Exercise goal:
When the line containing "# Editing a" is found in the data below, copy it and each line after it through the line containing "The target is a bacterial", exactly and with no others.

Extracted data:
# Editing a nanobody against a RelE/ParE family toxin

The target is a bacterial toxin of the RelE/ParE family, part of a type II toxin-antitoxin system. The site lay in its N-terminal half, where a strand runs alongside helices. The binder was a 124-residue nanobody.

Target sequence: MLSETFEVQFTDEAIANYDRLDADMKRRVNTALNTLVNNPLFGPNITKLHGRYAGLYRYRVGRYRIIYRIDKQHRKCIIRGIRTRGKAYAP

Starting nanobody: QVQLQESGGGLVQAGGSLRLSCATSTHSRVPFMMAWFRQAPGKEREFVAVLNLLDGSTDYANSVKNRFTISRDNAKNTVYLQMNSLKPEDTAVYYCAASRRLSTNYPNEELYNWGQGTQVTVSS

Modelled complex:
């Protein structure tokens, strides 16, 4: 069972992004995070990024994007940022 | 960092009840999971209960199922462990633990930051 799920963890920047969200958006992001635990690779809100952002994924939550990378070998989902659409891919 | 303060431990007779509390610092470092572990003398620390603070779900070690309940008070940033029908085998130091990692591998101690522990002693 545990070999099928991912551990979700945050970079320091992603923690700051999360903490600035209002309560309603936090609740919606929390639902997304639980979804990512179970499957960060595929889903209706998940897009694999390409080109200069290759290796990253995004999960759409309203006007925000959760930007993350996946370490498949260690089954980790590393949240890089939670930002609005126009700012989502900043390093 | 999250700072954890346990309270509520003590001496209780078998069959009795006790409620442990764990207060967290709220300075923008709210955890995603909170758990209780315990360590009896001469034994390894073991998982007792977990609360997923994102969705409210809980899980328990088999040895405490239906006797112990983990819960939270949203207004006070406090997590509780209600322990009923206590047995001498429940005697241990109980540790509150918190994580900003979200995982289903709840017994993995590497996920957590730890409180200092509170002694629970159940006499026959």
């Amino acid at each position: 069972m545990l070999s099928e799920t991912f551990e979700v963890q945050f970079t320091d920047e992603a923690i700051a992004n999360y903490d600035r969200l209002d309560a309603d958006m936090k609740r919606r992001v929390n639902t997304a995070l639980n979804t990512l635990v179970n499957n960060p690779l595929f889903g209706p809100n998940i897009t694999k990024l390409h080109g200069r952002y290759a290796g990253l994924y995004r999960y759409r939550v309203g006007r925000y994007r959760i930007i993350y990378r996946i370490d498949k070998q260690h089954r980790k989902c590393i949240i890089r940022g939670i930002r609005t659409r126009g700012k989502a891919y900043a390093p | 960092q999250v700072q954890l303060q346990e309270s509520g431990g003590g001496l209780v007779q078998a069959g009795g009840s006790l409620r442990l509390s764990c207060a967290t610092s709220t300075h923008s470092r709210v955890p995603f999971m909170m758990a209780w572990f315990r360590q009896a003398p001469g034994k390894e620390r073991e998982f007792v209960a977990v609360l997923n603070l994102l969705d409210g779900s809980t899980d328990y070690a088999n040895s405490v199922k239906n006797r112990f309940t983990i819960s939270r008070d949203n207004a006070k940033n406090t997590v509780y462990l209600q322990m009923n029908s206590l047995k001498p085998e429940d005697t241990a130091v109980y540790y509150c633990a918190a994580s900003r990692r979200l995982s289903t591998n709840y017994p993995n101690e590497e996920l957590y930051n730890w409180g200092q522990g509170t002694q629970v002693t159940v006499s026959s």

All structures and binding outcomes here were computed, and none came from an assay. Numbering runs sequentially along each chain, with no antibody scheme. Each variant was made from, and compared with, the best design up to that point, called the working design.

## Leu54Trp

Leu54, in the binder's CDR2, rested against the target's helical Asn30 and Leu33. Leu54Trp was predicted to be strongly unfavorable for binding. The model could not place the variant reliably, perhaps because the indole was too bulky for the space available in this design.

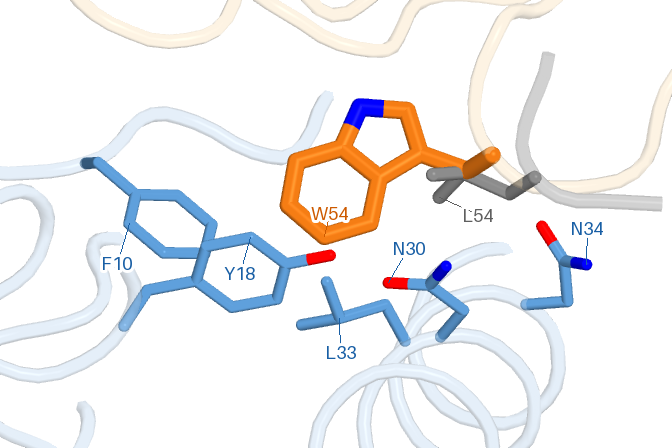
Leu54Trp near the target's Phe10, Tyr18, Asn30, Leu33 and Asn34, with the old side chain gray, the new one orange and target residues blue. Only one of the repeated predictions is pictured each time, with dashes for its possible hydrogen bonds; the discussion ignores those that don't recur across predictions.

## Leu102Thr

---

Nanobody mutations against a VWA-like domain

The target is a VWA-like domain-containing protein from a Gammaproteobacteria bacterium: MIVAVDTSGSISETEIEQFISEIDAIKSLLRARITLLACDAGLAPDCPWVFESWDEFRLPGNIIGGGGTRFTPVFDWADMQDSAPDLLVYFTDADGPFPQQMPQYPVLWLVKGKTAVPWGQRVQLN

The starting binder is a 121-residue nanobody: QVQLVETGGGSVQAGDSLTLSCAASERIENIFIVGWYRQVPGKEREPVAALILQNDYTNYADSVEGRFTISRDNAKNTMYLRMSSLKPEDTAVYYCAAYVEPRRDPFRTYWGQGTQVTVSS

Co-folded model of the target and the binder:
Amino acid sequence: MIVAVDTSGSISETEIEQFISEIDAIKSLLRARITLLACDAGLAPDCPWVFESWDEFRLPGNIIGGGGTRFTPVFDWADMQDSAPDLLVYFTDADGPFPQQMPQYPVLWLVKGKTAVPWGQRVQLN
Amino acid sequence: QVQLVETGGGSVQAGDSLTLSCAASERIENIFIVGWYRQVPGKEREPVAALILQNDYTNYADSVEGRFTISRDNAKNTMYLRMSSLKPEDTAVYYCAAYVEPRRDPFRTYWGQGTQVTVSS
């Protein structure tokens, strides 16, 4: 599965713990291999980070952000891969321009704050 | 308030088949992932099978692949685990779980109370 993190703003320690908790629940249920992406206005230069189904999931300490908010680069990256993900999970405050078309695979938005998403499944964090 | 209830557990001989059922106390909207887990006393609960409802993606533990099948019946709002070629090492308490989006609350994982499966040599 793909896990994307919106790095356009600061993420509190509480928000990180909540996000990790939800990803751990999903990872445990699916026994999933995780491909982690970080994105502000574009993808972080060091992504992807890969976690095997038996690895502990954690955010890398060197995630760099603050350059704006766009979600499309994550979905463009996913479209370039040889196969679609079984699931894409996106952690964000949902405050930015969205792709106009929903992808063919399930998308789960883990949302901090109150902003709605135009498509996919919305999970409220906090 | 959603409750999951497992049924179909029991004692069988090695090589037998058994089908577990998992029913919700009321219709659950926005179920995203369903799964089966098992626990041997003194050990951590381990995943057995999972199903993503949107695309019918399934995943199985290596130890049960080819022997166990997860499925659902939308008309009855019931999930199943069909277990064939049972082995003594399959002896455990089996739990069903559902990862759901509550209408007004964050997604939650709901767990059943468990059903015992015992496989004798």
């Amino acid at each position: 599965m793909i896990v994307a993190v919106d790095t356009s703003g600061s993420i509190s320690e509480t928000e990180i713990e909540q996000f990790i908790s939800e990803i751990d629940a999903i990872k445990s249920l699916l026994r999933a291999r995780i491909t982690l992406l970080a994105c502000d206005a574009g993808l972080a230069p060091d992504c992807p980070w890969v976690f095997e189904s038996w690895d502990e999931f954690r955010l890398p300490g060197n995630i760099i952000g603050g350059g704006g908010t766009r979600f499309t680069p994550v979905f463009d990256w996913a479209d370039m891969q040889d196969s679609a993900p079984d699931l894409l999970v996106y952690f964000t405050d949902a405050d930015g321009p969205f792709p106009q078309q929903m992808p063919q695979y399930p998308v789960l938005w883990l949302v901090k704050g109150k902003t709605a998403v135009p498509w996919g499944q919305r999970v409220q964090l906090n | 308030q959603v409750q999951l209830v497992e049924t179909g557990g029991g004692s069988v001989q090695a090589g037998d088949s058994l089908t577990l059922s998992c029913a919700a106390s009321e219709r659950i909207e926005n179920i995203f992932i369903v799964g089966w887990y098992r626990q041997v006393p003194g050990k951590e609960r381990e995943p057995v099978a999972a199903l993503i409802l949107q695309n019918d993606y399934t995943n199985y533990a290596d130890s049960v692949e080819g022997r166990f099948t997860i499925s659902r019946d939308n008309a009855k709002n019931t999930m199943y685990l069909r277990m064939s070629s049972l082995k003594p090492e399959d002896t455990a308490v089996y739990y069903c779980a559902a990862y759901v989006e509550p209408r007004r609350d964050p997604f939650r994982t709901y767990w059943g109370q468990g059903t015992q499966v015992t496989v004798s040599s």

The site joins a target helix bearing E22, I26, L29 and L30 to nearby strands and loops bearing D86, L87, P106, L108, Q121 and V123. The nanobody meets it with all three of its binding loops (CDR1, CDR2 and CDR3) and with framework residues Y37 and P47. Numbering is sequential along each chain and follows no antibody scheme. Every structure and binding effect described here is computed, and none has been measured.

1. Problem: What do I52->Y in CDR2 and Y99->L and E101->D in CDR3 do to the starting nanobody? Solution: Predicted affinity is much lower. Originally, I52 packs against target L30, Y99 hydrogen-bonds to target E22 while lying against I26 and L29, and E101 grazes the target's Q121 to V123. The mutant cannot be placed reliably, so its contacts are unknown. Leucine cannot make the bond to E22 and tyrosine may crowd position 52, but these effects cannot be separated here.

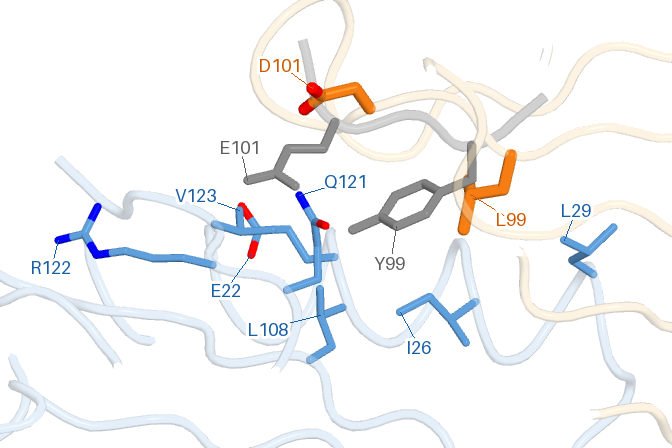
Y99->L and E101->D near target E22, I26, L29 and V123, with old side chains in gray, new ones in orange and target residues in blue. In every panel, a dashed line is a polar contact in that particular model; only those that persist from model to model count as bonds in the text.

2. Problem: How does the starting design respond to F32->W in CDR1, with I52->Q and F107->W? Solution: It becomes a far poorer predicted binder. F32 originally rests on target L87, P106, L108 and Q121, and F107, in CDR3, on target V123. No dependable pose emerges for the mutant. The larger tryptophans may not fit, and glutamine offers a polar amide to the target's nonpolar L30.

...

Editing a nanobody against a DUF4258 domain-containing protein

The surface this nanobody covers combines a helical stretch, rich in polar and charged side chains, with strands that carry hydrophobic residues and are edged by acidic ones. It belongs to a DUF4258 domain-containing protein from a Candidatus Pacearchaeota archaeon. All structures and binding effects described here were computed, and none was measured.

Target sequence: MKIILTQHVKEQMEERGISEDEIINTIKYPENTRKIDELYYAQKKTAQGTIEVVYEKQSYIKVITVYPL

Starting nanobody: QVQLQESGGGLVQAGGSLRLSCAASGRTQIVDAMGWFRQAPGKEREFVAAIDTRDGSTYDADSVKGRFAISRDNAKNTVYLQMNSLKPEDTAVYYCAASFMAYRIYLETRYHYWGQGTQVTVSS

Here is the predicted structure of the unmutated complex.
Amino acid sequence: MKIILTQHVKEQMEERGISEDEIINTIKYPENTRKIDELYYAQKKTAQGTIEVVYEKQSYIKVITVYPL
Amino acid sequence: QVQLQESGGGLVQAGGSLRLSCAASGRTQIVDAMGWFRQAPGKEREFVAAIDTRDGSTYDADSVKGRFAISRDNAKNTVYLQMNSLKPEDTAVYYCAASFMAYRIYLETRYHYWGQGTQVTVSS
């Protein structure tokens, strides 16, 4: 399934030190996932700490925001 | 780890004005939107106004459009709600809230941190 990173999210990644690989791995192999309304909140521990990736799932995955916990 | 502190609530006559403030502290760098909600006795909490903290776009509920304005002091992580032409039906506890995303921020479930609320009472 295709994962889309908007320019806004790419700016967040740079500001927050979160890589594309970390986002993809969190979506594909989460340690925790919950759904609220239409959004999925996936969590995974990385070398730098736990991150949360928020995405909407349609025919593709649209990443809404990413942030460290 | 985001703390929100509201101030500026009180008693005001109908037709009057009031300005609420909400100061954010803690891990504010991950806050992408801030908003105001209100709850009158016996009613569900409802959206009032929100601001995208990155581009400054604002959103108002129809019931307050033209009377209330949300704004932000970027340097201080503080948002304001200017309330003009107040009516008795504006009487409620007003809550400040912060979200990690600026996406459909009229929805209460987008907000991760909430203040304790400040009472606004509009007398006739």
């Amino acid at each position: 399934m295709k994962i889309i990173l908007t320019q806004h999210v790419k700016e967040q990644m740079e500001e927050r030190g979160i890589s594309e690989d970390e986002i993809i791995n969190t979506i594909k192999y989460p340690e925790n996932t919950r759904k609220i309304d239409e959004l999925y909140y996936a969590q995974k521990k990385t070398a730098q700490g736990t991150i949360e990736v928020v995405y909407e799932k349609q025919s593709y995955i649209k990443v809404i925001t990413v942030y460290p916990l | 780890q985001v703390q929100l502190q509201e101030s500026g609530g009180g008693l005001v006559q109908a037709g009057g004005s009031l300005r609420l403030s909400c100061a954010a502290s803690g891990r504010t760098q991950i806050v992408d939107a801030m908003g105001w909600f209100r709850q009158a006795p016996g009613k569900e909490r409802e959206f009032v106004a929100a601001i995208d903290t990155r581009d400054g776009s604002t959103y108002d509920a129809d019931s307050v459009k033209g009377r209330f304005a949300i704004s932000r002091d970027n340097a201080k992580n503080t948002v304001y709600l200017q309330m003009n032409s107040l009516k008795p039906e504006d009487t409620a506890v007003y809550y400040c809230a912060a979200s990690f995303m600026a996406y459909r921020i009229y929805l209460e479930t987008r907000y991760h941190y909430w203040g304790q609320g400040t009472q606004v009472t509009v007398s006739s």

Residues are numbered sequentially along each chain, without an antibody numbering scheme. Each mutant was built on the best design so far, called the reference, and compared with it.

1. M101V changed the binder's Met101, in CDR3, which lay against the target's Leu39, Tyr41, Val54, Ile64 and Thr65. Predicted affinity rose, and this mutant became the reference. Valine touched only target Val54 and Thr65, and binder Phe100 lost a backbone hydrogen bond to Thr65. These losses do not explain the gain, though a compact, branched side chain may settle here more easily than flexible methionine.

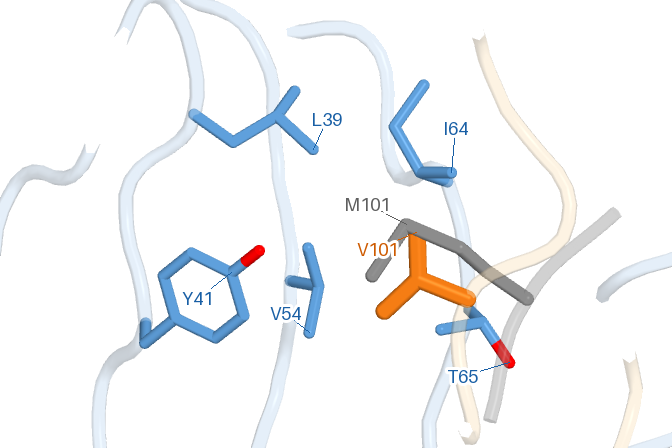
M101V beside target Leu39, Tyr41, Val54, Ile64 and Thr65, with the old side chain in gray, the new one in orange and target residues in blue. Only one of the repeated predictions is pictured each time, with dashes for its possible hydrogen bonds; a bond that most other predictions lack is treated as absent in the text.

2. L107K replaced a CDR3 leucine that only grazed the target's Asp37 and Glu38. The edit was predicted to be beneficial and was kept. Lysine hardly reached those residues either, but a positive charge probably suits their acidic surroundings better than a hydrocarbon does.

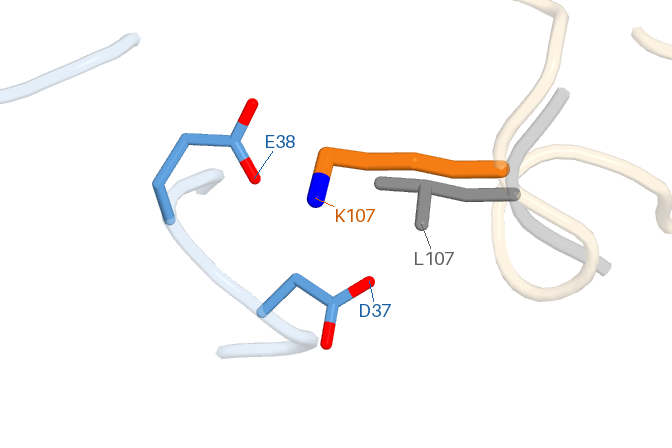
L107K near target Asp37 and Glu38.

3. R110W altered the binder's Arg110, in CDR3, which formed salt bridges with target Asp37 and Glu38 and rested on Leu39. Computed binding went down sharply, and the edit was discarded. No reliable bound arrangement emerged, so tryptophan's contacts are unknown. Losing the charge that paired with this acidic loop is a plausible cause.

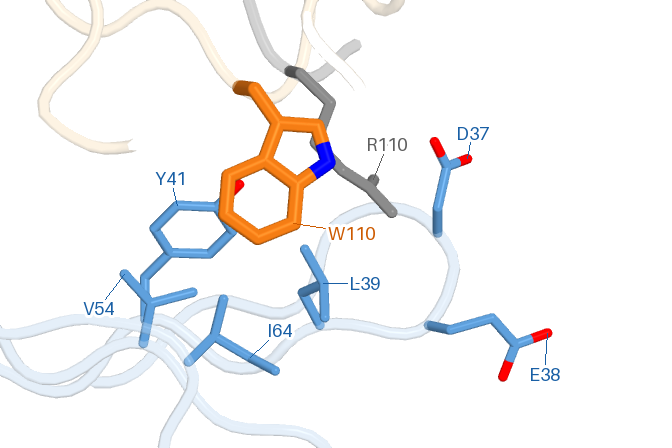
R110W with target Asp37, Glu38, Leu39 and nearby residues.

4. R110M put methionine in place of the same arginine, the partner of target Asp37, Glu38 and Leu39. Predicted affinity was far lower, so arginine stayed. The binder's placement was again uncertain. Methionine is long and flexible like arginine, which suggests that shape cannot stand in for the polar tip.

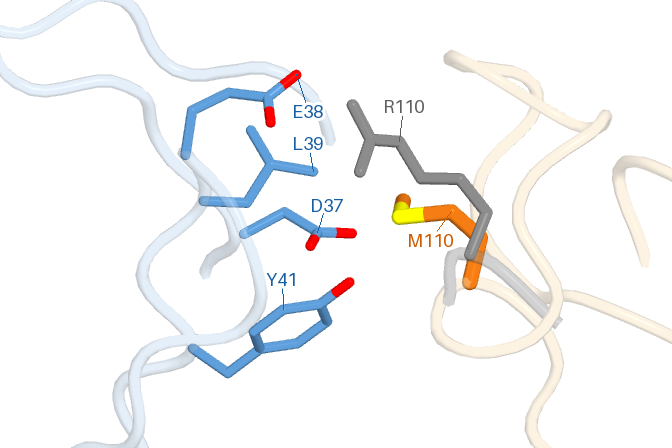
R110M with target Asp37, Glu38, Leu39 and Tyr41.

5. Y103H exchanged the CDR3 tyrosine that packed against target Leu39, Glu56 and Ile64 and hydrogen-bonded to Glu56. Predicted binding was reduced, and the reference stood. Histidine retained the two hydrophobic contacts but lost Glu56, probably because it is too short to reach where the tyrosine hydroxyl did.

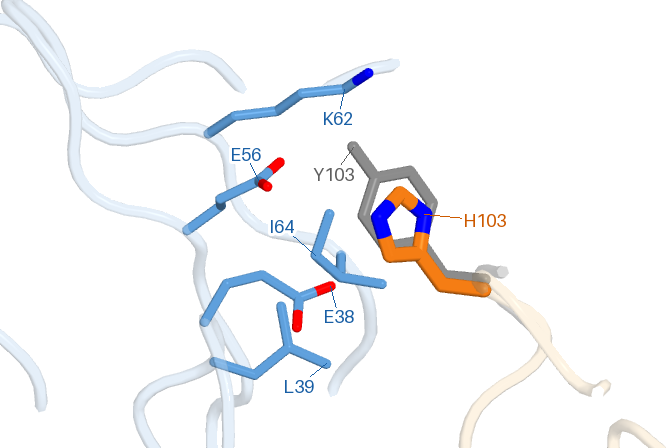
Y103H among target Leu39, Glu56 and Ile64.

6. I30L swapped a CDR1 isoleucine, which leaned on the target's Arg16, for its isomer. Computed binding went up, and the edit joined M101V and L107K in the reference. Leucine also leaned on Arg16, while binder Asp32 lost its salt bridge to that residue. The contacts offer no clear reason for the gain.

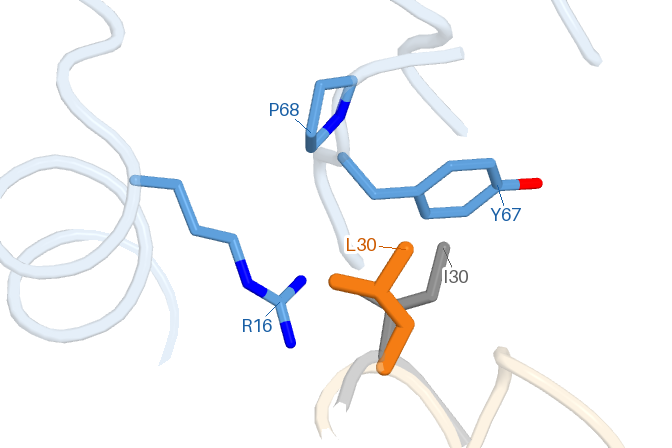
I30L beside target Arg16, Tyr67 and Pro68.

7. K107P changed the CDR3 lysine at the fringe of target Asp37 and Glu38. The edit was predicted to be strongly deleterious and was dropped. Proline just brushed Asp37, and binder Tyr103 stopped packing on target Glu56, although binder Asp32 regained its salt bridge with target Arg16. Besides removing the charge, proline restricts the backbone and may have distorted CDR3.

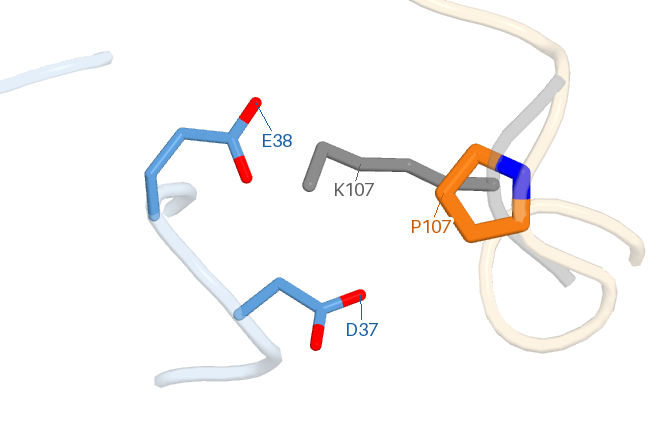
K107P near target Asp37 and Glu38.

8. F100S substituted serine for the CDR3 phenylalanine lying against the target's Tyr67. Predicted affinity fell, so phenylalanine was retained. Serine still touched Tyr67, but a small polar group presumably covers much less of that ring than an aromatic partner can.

Task solution:
# Editing a nanobody against a RelE/ParE family toxin

The target is a bacterial toxin of the RelE/ParE family, part of a type II toxin-antitoxin system. The site lay in its N-terminal half, where a strand runs alongside helices. The binder was a 124-residue nanobody.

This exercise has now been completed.